Confirmed. I need a medical evaluation immediately. Possibly a three-day psych hold. What the hell is my body doing right now?

“It’s okay,” he goes on to say as if I haven’t sat silently for the last thirty seconds. “This one beside you is empty. You seem comfortable there. I don’t mind sharing my favorite spot.”

“O-okay.”

In my abject nerdiness, I inspect the chair where I sit and see nothing different about it from the other chairs that surround it. Before I can make a comment about it – because apparently that feels important to say – he speaks again.

“Sorry, I don’t think I caught your name.”

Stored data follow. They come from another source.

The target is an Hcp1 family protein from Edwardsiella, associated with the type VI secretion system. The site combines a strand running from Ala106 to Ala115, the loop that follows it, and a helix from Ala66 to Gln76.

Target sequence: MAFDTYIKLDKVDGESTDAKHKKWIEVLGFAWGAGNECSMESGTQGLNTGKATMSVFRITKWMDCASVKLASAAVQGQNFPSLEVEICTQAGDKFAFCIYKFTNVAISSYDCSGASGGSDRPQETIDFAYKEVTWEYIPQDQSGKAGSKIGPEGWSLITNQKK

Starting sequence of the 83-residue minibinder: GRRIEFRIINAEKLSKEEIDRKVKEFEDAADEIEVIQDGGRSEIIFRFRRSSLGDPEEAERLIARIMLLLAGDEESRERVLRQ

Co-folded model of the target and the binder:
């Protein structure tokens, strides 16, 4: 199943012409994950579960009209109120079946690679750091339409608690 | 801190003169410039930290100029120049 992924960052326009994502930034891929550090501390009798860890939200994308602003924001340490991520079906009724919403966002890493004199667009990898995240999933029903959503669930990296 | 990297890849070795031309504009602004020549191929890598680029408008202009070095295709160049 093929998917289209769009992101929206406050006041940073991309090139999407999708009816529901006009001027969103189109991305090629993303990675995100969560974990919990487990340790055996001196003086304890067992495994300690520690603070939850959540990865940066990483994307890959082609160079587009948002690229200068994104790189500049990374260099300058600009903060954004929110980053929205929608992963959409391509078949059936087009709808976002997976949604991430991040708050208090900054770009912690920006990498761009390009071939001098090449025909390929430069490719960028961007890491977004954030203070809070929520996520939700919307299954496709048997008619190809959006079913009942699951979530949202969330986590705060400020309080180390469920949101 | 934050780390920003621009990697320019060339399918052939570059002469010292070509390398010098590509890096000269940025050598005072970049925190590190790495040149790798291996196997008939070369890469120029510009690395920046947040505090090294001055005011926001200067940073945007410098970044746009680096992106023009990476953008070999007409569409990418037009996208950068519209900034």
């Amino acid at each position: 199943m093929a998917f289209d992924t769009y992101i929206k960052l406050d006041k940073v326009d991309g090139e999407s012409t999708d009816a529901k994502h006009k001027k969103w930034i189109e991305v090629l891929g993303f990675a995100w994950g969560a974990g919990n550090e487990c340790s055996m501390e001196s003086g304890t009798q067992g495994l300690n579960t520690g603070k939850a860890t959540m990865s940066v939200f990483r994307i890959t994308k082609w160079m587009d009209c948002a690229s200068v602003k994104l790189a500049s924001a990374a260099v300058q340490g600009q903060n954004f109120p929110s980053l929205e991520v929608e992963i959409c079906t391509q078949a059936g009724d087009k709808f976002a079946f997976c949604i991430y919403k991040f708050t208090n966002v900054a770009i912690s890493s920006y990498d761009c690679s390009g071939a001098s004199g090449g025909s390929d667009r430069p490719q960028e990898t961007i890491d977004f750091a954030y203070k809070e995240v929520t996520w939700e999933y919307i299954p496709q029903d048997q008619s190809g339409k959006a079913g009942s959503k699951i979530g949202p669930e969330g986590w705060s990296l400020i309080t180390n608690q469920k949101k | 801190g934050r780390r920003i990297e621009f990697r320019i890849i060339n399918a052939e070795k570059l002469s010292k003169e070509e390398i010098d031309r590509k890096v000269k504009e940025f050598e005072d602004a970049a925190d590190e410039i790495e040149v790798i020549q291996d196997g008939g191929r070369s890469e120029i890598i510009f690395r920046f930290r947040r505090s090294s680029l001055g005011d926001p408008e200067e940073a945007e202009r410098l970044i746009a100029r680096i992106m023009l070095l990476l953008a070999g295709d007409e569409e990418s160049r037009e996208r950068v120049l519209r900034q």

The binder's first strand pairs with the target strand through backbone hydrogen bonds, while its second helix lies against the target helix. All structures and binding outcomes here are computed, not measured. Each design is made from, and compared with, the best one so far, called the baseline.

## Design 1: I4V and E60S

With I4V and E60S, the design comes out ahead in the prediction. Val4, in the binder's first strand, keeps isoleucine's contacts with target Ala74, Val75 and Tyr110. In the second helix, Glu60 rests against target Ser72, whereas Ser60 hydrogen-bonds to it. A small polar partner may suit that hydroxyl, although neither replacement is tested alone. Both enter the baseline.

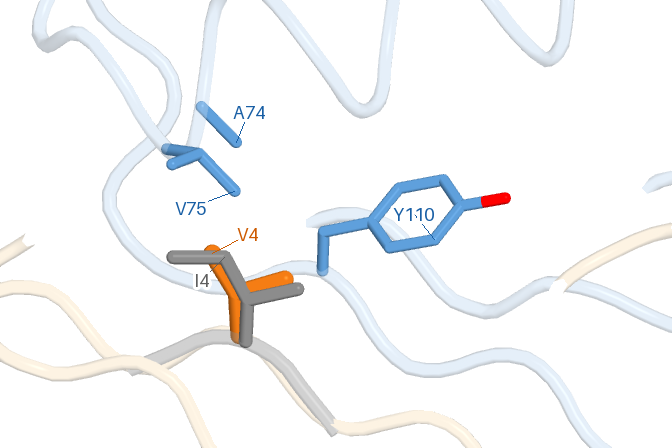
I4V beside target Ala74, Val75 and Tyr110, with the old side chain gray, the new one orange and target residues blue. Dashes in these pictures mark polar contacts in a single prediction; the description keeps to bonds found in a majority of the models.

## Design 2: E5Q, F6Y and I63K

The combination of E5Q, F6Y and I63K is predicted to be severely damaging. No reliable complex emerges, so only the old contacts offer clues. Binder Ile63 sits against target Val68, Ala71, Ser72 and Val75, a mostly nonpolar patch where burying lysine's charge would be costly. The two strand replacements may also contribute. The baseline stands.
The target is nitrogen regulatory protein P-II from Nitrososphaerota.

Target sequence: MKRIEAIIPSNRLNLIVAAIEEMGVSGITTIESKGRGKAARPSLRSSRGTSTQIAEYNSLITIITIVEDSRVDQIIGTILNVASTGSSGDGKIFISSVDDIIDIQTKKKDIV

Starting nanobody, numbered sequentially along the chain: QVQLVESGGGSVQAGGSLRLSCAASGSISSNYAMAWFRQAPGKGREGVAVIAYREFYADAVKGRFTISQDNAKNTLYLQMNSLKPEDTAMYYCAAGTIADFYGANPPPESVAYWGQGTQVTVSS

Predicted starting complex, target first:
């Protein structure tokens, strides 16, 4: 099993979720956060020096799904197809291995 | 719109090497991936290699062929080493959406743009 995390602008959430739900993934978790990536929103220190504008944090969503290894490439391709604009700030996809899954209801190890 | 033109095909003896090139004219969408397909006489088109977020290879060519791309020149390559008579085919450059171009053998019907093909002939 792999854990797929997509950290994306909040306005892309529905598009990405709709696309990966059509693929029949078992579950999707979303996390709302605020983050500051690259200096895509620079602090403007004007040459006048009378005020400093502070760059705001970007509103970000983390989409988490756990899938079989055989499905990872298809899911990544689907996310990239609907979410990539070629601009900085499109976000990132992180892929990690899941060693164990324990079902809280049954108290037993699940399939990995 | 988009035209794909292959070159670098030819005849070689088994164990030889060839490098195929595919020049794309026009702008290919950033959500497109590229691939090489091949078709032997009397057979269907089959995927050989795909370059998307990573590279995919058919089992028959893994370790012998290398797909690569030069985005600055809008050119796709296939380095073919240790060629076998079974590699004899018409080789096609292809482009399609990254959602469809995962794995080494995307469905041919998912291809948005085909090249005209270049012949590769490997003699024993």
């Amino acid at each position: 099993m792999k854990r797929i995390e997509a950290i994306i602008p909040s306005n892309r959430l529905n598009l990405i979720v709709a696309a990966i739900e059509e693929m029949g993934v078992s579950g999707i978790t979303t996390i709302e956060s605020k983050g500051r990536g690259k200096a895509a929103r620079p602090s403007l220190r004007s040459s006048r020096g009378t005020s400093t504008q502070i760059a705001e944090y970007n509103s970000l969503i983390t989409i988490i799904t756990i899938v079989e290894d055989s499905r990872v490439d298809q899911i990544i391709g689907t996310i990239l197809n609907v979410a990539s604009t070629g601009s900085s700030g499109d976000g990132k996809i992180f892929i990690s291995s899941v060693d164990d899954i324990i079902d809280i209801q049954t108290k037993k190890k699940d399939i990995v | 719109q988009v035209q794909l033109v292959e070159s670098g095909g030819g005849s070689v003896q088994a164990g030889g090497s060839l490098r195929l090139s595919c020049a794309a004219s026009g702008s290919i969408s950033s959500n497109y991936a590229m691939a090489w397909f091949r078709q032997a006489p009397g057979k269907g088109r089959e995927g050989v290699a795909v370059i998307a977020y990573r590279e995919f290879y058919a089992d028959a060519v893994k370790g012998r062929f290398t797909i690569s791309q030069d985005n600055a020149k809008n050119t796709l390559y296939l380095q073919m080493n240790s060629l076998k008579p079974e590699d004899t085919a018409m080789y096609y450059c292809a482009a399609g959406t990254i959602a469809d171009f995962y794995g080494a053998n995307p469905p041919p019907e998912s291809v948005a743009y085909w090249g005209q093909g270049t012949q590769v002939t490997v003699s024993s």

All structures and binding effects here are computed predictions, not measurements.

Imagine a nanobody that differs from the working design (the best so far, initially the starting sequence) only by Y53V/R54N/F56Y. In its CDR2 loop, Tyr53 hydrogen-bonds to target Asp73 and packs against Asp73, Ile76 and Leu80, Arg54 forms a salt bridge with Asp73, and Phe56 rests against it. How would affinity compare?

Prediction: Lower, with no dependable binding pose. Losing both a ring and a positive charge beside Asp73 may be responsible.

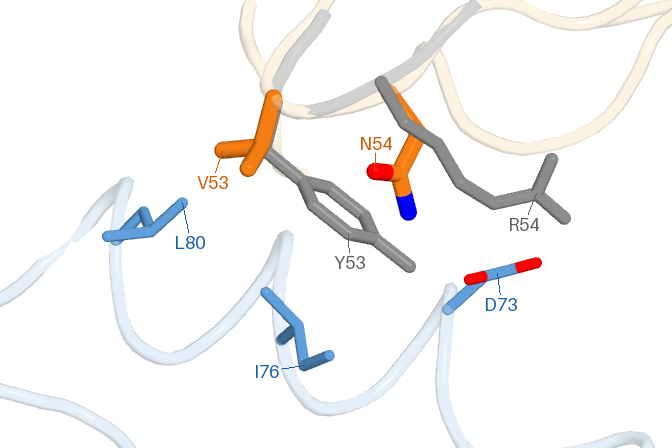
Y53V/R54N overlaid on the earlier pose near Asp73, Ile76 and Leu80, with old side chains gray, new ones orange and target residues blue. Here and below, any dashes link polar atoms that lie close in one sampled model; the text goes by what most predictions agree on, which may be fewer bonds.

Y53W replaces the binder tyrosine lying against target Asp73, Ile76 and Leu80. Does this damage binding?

Suzette plops down in the seat on the other side of me. My relieved exhale matches the puff of air from the cushion of her chair. I can’t remember a moment that I’ve ever been so grateful for her friendship, and that’s saying something. I rely on her in far too many social settings than I care to admit.

“Hi, I’m Suzette,” she says, reaching her hand across me towards the mystery man whose touch didn’t send me into sensory overload.

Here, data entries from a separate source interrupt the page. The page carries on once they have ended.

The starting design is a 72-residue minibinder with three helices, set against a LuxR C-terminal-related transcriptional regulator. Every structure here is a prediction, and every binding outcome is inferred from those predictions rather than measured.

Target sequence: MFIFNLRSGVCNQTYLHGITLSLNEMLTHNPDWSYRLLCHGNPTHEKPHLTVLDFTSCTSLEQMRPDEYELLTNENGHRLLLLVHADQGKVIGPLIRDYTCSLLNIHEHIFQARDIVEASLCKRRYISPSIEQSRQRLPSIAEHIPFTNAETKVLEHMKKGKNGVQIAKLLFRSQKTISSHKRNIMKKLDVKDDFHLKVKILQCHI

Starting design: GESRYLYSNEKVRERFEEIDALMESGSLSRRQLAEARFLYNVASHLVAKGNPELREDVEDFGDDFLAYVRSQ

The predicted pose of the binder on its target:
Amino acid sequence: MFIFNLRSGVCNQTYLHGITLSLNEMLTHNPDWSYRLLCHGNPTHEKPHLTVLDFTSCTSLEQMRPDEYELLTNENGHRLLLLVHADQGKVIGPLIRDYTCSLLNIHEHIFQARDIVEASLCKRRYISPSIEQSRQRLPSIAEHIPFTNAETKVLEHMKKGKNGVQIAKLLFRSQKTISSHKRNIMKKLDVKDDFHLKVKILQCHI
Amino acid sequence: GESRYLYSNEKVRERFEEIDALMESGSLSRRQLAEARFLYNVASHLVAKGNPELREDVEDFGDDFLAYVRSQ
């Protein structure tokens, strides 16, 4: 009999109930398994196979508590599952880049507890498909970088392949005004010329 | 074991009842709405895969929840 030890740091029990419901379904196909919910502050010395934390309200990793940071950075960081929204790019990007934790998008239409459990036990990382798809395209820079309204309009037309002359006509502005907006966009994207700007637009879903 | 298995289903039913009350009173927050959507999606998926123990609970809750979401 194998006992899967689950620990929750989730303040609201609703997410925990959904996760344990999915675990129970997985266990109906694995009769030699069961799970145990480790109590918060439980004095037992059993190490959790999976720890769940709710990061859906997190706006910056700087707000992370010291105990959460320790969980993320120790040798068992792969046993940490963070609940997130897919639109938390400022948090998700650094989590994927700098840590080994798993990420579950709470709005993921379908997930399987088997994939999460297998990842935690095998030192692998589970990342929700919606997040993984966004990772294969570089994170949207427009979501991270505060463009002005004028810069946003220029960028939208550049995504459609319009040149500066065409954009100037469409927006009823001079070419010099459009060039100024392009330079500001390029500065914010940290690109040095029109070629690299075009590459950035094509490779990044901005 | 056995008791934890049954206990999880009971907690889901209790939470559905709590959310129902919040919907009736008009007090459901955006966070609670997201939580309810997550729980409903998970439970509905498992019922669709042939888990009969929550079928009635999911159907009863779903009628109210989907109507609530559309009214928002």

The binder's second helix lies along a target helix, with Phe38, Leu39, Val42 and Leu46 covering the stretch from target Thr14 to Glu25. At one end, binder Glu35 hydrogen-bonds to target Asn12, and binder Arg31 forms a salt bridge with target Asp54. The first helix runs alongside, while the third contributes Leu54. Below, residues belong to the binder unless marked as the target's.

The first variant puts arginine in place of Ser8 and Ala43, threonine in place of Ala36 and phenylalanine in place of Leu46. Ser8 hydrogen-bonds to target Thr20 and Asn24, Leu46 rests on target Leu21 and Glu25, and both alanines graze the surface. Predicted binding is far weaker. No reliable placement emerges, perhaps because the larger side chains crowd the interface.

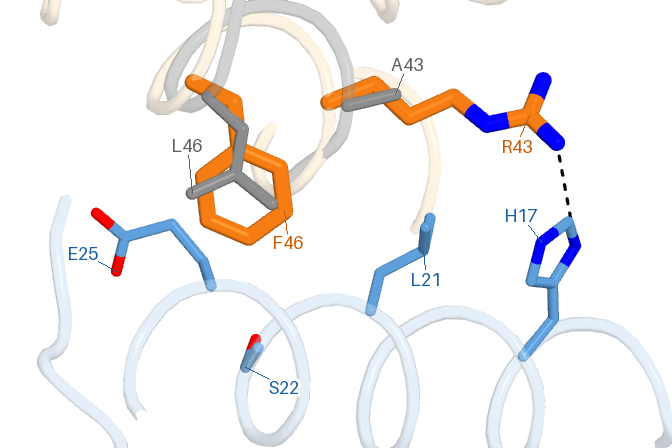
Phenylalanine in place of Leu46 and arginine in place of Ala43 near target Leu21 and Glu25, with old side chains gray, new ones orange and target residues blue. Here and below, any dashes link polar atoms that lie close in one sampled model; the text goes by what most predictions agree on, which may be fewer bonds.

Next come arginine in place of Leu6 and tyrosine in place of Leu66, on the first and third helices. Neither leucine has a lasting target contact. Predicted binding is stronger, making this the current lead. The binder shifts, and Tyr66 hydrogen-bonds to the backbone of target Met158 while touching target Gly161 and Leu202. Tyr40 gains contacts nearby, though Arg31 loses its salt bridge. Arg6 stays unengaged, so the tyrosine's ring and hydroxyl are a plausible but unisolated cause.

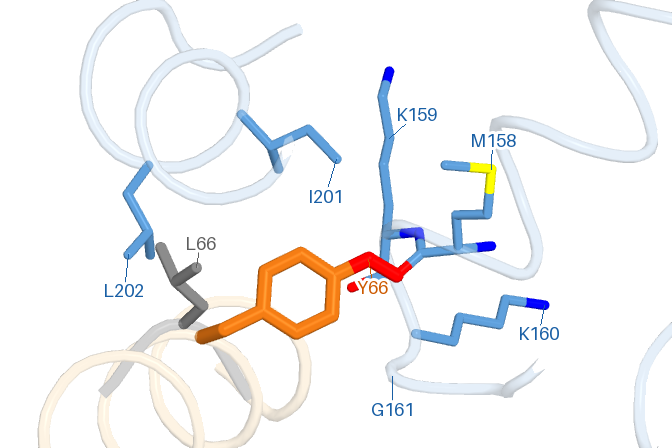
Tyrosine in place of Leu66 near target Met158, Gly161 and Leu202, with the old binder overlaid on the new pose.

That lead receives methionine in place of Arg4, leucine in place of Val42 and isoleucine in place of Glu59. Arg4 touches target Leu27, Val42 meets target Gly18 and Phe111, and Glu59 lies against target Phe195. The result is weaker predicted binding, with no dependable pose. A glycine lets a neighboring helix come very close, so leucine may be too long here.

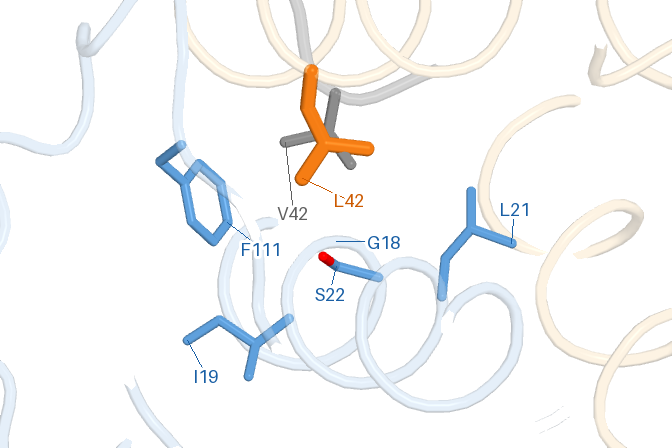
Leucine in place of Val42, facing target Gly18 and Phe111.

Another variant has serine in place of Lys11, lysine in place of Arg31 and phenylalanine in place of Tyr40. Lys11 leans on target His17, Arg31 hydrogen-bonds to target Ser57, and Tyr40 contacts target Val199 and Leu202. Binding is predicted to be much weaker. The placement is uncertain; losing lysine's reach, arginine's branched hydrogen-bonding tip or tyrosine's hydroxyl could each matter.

“Carter. It’s nice to meet you.”

“Do you know Amelie?” she asks him, her eyes flicking back and forth between me and the man sitting beside me.

Very closely beside me.

A smile stretches across his face so slowly that it grows sort of like a flower. You can’t see the progress, but once it blooms, the beauty takes your breath away. “Not exactly. We hadn’t gotten to names yet.”

He extends his hand towards me. “Carter Ortiz. It’s really nice to meet you.”

Suzette reaches towards his hand. “Oh, no. Amelie doesn’t really?—”

Refusing to let a chance to see if my response to him minutes ago was an anomaly, my hand shoots out like a lightning strike and lands in his, palm-to-palm, before my brain even knows what it’s doing. “Amelie Evans.”

A gasp from behind me sucks nearly all the air out of the room, and when I turn to Suzette and drop Carter’s hand, my eyes are wide and full of disbelief. Hers mirror mine, and her mouth hangs slightly agape from surprise.

“What were you saying, Suzette?” Carter’s brow furrows, and his head tilts to the side in question.

“I, um, well…”

I inherently know – somehow – it’s imperative that I say more to this man than my name, so I pick up where she left off. “She was trying to help. I’m not great in social situations, and I don’t like to touch people I don’t know. And I don’t particularly care to be touched, sometimes even by people with whom I’m well acquainted.”

I hold his gaze, waiting for the look that betrays how strange he thinks I am. Twenty seconds pass, then thirty, but his expression never changes.

“I get it. We all have things we like and don’t like, right?”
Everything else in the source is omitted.